__Description of the task__
In the records below, find the line that contains "Engineer: Binder Glu63" and the line that contains "Analyst: No, the"; write out exactly those two lines and everything between them, without the pictures.

__Data in this exercise__
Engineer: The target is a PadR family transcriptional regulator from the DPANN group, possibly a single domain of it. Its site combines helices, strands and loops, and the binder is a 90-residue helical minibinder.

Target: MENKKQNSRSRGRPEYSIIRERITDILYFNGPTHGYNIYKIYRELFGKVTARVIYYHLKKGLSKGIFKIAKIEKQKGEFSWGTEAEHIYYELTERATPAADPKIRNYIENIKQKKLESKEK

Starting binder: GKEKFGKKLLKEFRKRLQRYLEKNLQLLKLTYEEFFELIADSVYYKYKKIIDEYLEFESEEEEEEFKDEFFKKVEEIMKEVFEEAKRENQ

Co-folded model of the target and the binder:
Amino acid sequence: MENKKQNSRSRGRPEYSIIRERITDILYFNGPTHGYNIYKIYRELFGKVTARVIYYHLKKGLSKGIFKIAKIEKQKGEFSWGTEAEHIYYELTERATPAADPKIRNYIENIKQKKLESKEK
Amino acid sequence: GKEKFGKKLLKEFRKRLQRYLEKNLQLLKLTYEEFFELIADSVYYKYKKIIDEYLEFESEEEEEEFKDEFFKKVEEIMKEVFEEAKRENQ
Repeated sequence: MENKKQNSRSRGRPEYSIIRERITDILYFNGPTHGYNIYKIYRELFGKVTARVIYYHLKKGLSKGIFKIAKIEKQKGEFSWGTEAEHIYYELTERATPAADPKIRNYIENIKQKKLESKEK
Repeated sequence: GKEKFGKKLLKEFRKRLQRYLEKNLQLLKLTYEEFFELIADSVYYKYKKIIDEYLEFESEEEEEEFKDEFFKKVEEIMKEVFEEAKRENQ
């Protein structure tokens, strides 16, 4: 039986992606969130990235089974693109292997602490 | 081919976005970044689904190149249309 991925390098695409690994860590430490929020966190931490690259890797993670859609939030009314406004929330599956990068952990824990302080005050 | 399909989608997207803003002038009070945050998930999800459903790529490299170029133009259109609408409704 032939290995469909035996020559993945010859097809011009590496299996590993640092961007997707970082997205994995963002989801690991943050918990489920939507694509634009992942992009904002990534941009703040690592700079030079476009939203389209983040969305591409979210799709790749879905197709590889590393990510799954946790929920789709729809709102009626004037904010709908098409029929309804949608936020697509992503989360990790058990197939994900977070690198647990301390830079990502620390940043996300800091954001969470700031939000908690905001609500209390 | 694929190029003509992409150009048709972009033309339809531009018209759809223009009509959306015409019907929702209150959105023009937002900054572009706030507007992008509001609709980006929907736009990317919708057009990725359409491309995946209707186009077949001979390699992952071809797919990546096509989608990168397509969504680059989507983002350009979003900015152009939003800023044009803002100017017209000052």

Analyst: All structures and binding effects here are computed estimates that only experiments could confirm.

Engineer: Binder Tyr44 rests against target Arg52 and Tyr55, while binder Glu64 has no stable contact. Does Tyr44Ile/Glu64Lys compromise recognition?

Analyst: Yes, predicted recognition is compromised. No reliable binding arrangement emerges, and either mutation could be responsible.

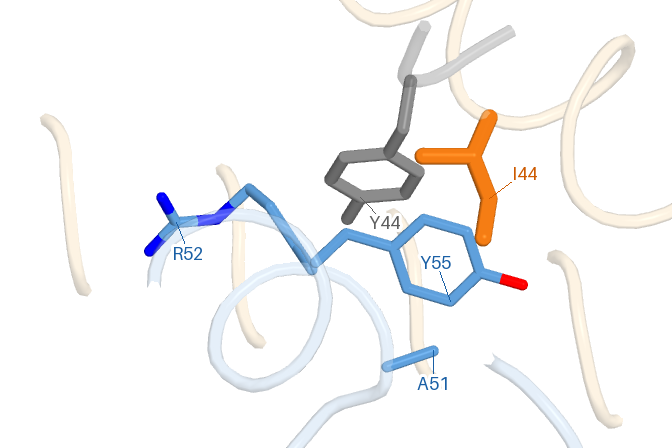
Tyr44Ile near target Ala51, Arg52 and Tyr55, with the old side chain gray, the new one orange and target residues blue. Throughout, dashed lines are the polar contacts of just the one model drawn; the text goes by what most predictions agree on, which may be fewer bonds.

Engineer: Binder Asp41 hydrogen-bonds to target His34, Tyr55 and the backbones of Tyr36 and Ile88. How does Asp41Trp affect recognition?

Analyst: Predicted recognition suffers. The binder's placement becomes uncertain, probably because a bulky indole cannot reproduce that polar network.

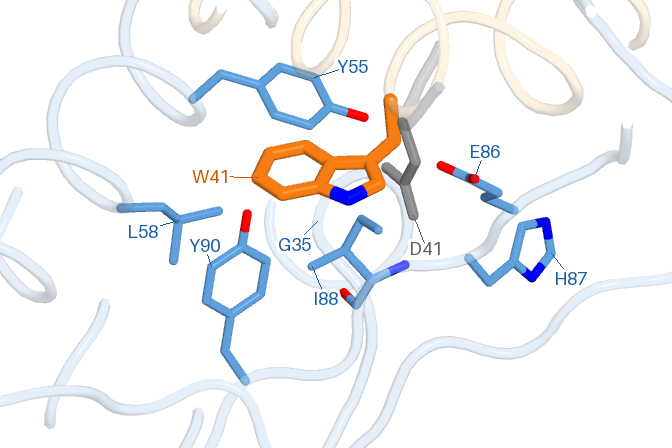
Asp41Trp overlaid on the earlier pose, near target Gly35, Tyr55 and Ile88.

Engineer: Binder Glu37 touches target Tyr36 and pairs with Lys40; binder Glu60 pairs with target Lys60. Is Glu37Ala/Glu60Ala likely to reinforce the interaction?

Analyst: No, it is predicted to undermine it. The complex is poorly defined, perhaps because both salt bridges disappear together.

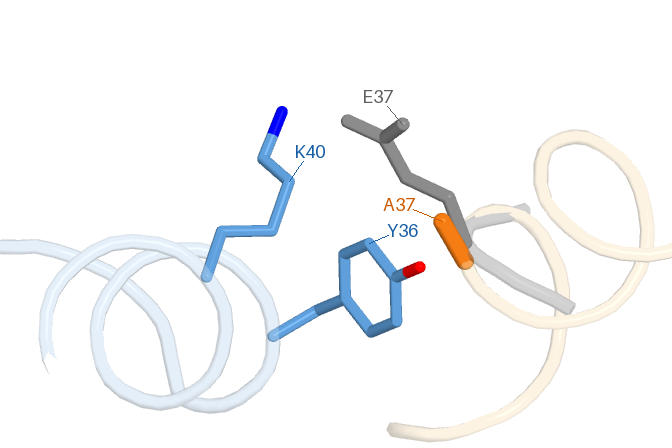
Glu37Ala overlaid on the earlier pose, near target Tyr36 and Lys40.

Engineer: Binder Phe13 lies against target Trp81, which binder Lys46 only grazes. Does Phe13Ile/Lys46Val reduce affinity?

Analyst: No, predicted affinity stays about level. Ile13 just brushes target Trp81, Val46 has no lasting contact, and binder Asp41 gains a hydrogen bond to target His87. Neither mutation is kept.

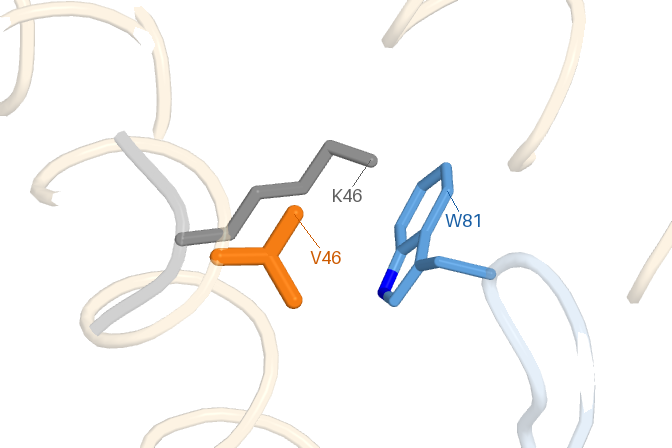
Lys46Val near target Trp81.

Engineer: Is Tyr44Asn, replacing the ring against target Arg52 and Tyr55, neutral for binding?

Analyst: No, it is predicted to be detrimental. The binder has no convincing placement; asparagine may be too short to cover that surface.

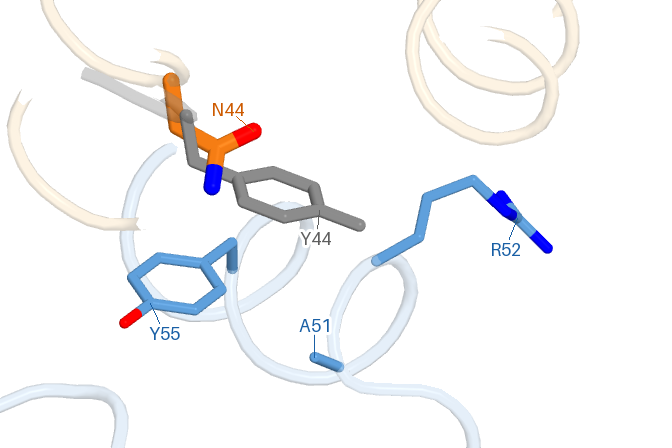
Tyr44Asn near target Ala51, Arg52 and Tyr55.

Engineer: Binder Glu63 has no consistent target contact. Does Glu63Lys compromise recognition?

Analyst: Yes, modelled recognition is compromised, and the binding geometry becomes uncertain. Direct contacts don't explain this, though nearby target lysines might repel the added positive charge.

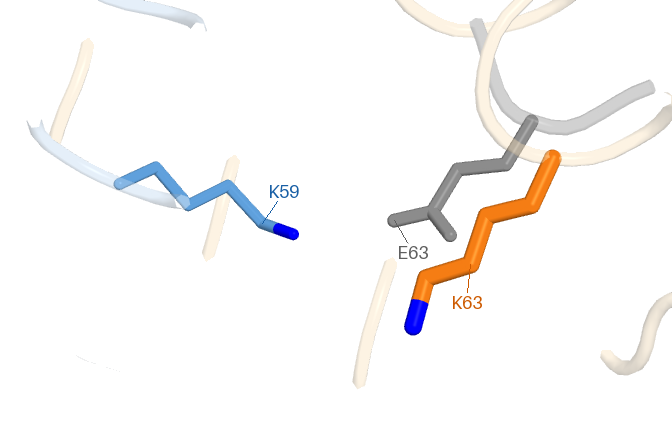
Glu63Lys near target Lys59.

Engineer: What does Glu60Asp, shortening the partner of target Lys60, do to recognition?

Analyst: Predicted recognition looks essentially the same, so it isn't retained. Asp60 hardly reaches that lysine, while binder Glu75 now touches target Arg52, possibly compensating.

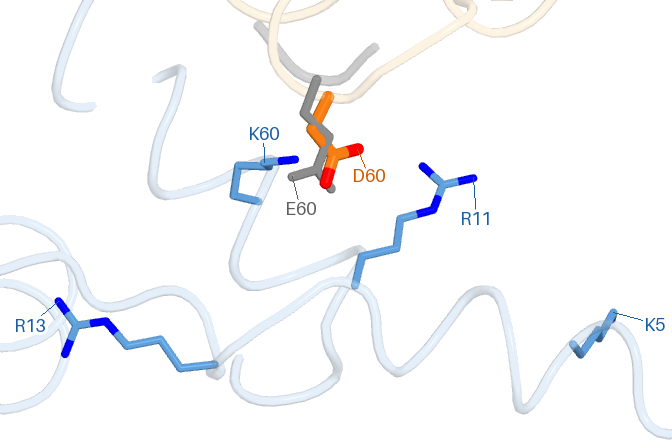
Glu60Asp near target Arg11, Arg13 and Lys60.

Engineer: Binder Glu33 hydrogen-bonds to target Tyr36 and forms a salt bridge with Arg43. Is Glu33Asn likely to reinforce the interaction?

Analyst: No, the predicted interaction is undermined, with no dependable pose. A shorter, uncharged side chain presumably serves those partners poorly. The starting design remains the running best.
...
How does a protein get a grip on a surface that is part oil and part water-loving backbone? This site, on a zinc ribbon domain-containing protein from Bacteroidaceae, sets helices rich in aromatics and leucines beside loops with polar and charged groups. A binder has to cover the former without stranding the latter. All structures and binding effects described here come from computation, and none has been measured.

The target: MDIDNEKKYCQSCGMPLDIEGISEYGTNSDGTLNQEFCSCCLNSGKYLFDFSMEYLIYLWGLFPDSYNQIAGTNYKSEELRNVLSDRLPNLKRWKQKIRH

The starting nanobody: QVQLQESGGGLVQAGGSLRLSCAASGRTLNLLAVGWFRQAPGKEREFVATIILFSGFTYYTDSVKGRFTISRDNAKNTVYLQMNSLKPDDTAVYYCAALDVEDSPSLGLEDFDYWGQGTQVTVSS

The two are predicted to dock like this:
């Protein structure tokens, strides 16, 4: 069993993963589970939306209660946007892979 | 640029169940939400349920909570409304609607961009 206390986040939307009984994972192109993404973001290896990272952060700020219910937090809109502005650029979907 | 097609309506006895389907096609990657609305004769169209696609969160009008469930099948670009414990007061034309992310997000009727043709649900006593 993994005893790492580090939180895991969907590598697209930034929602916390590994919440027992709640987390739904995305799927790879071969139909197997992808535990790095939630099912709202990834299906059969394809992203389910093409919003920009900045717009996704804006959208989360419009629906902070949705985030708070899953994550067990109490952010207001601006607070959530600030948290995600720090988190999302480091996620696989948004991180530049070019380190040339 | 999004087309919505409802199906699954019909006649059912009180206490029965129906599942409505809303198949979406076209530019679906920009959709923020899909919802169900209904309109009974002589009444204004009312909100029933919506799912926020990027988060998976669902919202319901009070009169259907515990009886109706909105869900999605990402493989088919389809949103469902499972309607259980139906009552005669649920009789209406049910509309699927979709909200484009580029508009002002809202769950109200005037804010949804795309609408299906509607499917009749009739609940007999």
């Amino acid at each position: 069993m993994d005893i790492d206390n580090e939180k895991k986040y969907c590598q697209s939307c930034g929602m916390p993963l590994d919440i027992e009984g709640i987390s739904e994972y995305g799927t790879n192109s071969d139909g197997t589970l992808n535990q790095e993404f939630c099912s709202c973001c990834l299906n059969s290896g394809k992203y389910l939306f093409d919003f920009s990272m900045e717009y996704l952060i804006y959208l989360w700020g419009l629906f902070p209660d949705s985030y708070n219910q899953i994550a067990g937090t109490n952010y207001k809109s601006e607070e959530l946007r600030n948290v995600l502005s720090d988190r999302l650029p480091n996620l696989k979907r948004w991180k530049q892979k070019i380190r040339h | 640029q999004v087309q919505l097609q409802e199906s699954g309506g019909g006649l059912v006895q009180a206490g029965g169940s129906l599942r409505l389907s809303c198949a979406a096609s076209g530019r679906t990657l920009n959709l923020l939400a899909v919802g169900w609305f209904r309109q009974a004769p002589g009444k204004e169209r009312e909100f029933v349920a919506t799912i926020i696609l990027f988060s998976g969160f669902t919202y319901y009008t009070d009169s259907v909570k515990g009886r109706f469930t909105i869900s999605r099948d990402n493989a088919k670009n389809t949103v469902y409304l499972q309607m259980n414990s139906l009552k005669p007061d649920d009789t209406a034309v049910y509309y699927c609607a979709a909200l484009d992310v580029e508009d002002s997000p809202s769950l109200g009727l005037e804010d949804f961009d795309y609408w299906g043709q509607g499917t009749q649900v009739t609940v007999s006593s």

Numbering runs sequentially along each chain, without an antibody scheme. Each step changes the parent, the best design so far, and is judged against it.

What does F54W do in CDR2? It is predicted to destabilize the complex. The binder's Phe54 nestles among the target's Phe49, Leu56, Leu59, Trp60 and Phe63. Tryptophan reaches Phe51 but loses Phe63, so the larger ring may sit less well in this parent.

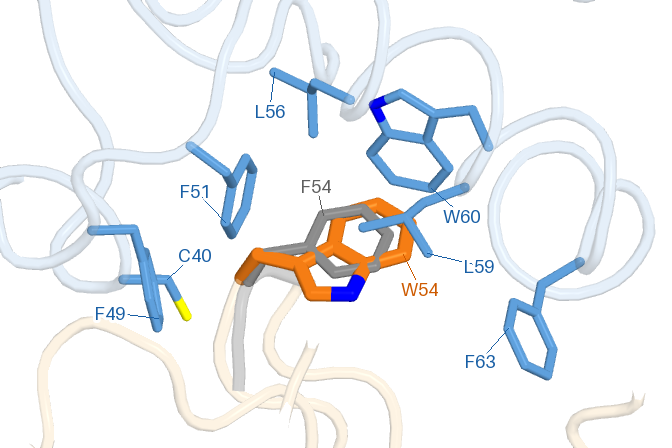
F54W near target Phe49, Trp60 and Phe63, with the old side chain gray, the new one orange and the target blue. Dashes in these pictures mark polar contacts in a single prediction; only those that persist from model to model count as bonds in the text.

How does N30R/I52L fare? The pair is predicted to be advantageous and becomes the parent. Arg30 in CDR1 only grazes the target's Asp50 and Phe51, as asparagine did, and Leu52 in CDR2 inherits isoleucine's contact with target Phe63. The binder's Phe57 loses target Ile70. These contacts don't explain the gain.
* * *
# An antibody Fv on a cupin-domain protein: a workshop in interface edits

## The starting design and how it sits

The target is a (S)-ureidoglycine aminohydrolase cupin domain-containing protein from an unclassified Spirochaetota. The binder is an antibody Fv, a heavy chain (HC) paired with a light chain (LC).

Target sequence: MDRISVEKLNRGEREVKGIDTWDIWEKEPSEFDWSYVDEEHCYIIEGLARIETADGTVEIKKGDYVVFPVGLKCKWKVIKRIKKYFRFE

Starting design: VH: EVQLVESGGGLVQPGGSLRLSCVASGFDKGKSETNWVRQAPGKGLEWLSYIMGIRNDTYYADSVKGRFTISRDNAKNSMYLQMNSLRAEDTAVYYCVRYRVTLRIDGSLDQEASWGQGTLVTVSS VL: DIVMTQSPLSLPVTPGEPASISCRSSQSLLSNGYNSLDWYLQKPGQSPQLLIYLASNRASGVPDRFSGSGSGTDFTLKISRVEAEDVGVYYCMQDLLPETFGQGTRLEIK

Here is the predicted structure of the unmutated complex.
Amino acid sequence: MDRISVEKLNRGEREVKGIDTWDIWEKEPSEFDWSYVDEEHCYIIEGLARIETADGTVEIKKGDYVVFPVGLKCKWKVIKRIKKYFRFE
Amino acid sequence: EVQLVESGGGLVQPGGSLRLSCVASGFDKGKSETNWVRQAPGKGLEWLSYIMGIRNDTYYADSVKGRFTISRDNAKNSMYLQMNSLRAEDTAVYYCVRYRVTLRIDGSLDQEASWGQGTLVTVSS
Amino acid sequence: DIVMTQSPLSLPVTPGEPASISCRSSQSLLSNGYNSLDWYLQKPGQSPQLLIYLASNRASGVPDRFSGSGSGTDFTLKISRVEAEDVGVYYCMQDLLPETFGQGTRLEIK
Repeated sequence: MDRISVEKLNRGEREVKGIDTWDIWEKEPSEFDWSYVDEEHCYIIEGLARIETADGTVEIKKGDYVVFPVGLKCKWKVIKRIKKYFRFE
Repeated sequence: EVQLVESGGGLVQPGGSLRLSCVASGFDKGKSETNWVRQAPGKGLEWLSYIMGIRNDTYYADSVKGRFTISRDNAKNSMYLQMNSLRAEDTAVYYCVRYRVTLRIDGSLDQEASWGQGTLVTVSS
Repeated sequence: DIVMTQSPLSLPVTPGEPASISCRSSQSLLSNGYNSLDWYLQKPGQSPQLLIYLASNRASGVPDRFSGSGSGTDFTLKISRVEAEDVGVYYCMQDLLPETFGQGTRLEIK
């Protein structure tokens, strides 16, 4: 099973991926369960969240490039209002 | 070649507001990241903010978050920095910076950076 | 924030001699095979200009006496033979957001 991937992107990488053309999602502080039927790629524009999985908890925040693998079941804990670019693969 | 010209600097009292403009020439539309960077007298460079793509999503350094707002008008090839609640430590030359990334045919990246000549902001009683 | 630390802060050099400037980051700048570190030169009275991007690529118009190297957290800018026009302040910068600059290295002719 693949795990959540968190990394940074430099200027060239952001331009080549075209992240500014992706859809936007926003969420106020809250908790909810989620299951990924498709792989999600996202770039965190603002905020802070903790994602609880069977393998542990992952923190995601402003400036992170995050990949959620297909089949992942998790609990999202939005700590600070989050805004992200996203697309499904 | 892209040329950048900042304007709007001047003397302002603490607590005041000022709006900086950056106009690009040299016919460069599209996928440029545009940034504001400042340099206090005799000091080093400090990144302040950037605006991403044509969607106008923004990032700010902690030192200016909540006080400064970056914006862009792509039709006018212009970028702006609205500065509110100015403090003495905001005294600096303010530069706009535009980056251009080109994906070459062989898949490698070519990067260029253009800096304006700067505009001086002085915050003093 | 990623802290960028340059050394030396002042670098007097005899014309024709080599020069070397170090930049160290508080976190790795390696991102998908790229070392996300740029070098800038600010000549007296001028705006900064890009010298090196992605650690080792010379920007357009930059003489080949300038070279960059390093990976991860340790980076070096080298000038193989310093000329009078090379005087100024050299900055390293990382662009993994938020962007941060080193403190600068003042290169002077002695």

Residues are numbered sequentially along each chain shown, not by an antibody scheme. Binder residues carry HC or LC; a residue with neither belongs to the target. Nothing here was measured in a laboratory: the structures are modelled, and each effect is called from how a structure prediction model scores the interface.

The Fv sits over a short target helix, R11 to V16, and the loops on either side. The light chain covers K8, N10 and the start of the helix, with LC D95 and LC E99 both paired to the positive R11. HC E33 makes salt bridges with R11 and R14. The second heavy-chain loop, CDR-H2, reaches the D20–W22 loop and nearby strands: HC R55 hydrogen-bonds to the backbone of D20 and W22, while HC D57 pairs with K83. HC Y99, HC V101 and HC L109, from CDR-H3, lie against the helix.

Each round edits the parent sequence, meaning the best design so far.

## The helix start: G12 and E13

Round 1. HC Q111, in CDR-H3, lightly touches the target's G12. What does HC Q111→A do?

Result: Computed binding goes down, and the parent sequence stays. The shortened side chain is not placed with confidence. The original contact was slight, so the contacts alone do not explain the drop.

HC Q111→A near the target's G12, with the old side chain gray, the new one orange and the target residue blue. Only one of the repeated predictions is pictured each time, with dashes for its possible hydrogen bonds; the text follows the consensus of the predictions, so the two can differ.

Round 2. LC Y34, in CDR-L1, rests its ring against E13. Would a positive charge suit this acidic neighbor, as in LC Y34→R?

__Result of the exercise__
Engineer: Binder Glu63 has no consistent target contact. Does Glu63Lys compromise recognition?

Analyst: Yes, modelled recognition is compromised, and the binding geometry becomes uncertain. Direct contacts don't explain this, though nearby target lysines might repel the added positive charge.

Glu63Lys near target Lys59.

Engineer: What does Glu60Asp, shortening the partner of target Lys60, do to recognition?

Analyst: Predicted recognition looks essentially the same, so it isn't retained. Asp60 hardly reaches that lysine, while binder Glu75 now touches target Arg52, possibly compensating.

Glu60Asp near target Arg11, Arg13 and Lys60.

Engineer: Binder Glu33 hydrogen-bonds to target Tyr36 and forms a salt bridge with Arg43. Is Glu33Asn likely to reinforce the interaction?

Analyst: No, the predicted interaction is undermined, with no dependable pose. A shorter, uncharged side chain presumably serves those partners poorly. The starting design remains the running best.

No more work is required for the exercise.